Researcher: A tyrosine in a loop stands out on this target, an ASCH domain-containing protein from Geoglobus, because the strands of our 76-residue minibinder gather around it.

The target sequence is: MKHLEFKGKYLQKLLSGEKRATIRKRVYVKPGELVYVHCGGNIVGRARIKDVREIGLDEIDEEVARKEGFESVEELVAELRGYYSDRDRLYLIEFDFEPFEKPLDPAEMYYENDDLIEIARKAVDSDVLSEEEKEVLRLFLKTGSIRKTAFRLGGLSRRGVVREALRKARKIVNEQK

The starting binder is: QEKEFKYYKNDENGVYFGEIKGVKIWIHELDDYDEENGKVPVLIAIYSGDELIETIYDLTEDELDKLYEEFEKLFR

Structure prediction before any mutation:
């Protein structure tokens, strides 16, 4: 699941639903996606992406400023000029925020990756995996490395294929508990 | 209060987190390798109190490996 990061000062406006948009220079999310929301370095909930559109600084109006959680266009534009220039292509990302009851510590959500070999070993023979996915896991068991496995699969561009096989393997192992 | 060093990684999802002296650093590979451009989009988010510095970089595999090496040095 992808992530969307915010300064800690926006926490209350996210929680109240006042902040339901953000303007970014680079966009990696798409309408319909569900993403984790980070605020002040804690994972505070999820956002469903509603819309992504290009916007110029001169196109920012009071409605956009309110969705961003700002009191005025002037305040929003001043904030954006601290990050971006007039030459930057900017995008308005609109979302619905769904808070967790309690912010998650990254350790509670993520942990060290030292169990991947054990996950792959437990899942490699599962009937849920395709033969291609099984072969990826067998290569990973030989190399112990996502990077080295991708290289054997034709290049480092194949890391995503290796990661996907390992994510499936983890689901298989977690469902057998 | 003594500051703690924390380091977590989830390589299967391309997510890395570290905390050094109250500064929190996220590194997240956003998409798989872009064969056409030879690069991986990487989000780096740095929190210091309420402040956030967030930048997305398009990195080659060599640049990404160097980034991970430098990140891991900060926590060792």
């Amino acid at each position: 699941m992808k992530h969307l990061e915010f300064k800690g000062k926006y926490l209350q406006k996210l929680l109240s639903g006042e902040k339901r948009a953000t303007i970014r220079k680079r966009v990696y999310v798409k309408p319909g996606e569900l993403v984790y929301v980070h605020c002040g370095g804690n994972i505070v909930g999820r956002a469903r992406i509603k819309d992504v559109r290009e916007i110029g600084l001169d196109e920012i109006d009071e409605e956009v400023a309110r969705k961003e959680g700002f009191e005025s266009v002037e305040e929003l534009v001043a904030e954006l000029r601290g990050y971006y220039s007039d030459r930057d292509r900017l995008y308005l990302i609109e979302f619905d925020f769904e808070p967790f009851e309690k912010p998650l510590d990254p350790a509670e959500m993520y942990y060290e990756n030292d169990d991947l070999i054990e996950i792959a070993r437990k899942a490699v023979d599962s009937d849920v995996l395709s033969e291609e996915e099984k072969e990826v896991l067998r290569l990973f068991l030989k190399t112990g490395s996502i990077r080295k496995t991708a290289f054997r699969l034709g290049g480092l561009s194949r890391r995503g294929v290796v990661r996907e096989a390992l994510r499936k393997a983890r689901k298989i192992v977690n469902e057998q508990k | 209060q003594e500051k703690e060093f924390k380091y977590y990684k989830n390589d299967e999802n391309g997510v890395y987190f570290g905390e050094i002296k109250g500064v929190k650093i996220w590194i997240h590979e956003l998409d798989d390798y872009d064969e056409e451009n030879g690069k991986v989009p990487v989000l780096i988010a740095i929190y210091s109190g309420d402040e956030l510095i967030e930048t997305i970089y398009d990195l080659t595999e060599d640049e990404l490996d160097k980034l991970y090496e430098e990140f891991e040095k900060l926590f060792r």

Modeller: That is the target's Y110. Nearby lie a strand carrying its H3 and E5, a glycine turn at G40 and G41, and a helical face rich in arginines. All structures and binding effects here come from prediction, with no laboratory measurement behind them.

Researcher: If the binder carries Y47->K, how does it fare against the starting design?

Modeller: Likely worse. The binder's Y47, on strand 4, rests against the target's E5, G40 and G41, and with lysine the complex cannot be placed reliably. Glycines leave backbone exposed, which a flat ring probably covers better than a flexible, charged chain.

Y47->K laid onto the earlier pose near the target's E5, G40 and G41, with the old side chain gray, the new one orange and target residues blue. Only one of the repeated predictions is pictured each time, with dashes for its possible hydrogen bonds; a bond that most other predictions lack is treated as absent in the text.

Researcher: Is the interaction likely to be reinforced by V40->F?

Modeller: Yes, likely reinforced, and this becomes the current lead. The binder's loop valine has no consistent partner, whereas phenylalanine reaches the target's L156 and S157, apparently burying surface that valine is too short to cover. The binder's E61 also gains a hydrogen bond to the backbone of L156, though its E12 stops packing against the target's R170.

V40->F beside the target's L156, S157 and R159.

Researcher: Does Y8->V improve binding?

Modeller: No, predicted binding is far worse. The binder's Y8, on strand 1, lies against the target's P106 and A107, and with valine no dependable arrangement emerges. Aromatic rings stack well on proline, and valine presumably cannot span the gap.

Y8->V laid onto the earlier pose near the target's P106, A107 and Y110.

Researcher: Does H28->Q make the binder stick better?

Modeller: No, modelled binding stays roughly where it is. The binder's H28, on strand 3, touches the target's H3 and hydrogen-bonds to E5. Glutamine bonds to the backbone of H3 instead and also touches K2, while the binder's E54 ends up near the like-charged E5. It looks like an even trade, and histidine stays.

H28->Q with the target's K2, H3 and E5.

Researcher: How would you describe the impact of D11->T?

AIM OF THE EXERCISE »
From the data above, count the lines where "against" occurs and give that figure and nothing else.

SOLUTION »
4